Myth 4: Newer forms are better. No evidence supports this. Monohydrate remains the benchmark.[1,2]
Myth 5: You have to load. You don't. It's a speed option, not a requirement.[3]
Who Should Be Cautious
For all the clean safety data, "extensively studied in healthy people" isn't the same as "right for everyone." If you have kidney concerns, take medication, are pregnant or breastfeeding, or have any existing health condition, that's a conversation to have with a healthcare professional or pharmacist first — not a decision to make from a blog post.
The Takeaway
Creatine is the exception that proves the rule in supplement science. Most ingredients arrive with an exciting mechanism, a couple of small studies and a lot of hopeful marketing. Creatine arrived in 1832, got studied to death for two centuries, and came out the other side with its central claims intact and a remarkably boring safety profile.
It doesn't do anything magical. It gives your muscles a slightly deeper reserve of instant energy, which lets you work slightly harder, which — over months of actually turning up — adds up. Given how much of this field runs on hope, there's something quietly satisfying about an ingredient whose main selling point is that it's been checked.
References
- Kreider RB, Kalman DS, Antonio J, et al.
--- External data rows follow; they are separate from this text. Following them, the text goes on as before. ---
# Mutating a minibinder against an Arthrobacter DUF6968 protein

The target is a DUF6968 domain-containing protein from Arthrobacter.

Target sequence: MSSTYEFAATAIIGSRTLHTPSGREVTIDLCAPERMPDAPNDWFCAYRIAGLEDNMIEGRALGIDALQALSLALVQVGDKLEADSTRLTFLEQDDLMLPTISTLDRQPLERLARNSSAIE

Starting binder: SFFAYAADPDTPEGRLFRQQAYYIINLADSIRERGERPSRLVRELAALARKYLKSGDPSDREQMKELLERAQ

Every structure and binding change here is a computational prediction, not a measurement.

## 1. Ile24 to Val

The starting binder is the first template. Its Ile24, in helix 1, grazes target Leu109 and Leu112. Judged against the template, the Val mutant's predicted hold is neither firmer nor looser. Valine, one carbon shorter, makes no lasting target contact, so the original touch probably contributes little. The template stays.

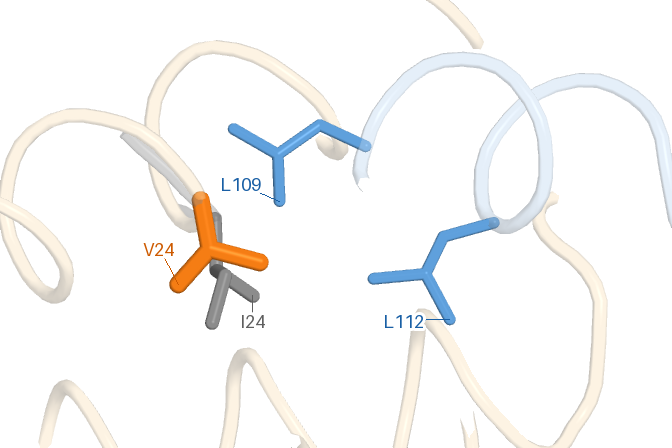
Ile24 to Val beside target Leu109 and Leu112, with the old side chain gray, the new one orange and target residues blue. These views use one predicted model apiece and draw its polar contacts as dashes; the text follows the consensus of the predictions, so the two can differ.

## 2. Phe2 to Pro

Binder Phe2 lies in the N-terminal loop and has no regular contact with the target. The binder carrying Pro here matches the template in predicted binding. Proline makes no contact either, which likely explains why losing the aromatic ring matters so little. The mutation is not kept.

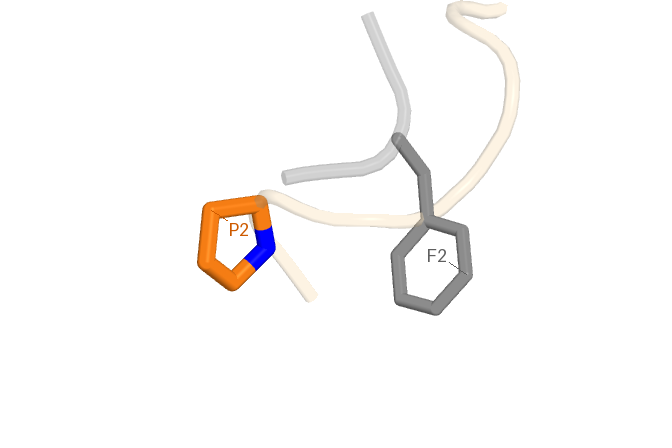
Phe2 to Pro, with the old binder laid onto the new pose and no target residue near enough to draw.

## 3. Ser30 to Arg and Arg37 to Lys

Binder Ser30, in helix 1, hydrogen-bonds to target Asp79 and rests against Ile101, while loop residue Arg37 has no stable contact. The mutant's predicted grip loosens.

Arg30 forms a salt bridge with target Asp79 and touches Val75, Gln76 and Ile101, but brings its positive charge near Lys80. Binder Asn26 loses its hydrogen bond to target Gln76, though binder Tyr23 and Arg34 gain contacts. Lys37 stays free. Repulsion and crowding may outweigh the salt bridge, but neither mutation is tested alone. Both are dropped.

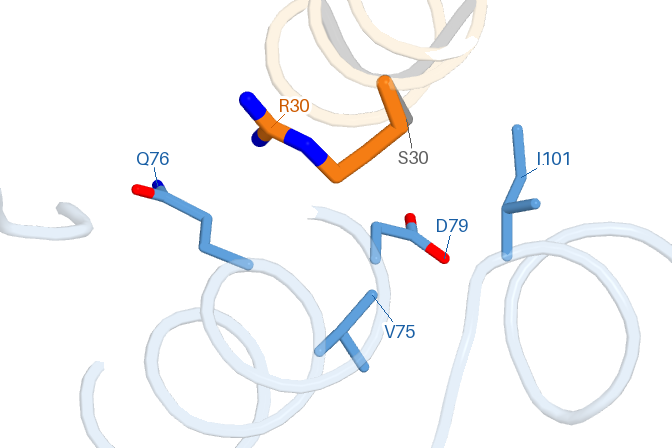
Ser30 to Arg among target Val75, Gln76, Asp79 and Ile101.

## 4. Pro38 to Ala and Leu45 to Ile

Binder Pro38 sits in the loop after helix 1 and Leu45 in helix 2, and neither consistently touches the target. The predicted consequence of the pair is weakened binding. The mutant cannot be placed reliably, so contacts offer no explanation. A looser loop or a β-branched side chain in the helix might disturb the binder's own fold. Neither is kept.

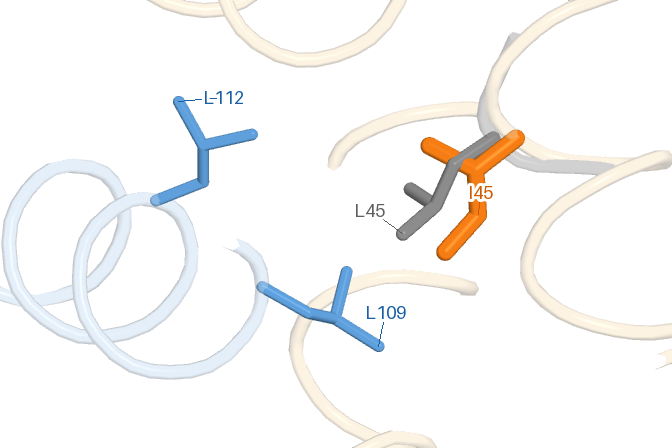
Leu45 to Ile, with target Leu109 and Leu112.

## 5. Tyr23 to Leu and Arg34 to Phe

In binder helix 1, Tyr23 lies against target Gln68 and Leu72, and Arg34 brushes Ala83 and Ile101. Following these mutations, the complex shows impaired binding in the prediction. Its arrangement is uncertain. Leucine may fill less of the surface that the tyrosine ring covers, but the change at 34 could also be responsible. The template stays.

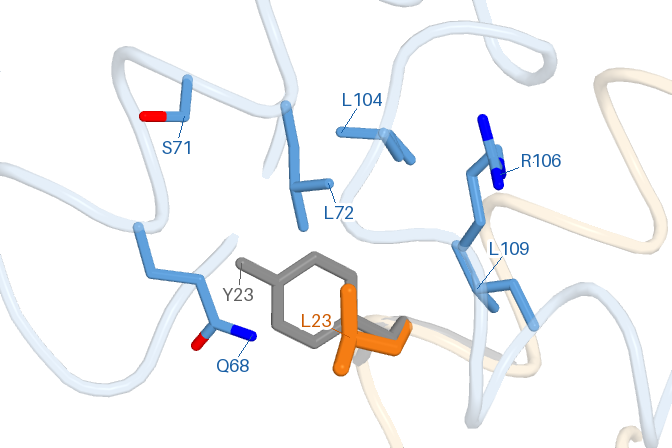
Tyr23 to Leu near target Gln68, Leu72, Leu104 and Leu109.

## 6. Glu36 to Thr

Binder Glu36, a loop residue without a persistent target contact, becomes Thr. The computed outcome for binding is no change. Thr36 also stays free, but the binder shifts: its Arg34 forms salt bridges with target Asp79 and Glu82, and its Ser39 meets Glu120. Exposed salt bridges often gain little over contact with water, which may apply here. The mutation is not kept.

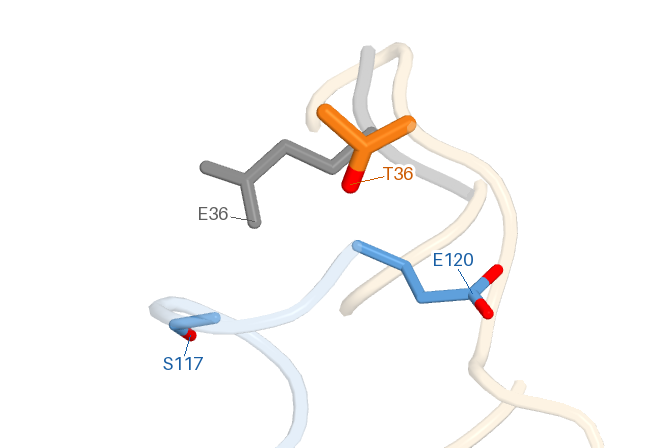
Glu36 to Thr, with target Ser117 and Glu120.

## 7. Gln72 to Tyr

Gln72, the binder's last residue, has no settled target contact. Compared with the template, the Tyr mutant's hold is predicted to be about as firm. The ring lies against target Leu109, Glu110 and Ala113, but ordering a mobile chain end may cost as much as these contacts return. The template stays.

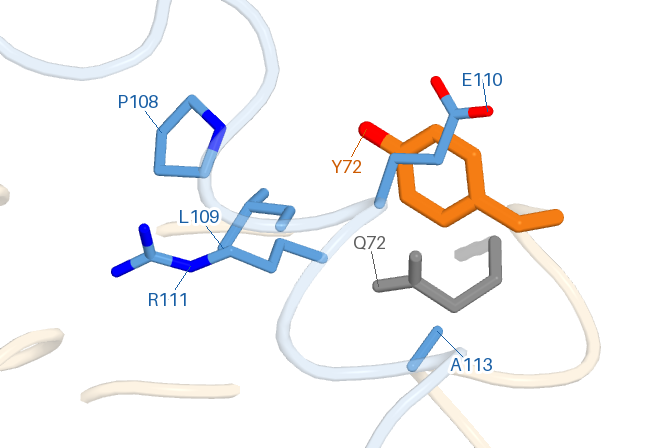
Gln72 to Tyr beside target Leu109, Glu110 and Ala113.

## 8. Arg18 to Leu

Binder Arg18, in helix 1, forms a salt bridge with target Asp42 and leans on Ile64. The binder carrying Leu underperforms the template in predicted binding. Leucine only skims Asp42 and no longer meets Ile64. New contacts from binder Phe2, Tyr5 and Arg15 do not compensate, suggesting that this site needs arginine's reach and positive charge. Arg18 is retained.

International Society of Sports Nutrition position stand: safety and efficacy of creatine supplementation in exercise, sport, and medicine. Journal of the International Society of Sports Nutrition. 2017;14:18. Available at: https://www.ncbi.nlm.nih.gov/pmc/articles/PMC5469049/
- Bioavailability, Efficacy, Safety, and Regulatory Status of Creatine and Related Compounds: A Critical Review. Nutrients. 2022. Available at: https://www.ncbi.nlm.nih.gov/pmc/articles/PMC8912867/
- The Safety and Efficacy of Creatine Monohydrate Supplementation: What We Have Learned From the Past 25 Years of Research. Gatorade Sports Science Institute, Sports Science Exchange. Available at: https://www.gssiweb.org/sports-science-exchange/article/the-safety-and-efficacy-of-creatine-monohydrate-supplementation-what-we-have-learned-from-the-past-25-years-of-research
- Antonio J, Candow DG, Forbes SC, et al. Common questions and misconceptions about creatine supplementation: what does the scientific evidence really show? Journal of the International Society of Sports Nutrition. 2021;18:13.
This article is intended for general educational purposes only and does not constitute medical advice. Individual health needs vary; please consult a qualified healthcare professional or pharmacist regarding your own circumstances before starting any new supplement, particularly if you have a health condition, take medication, or are pregnant or breastfeeding.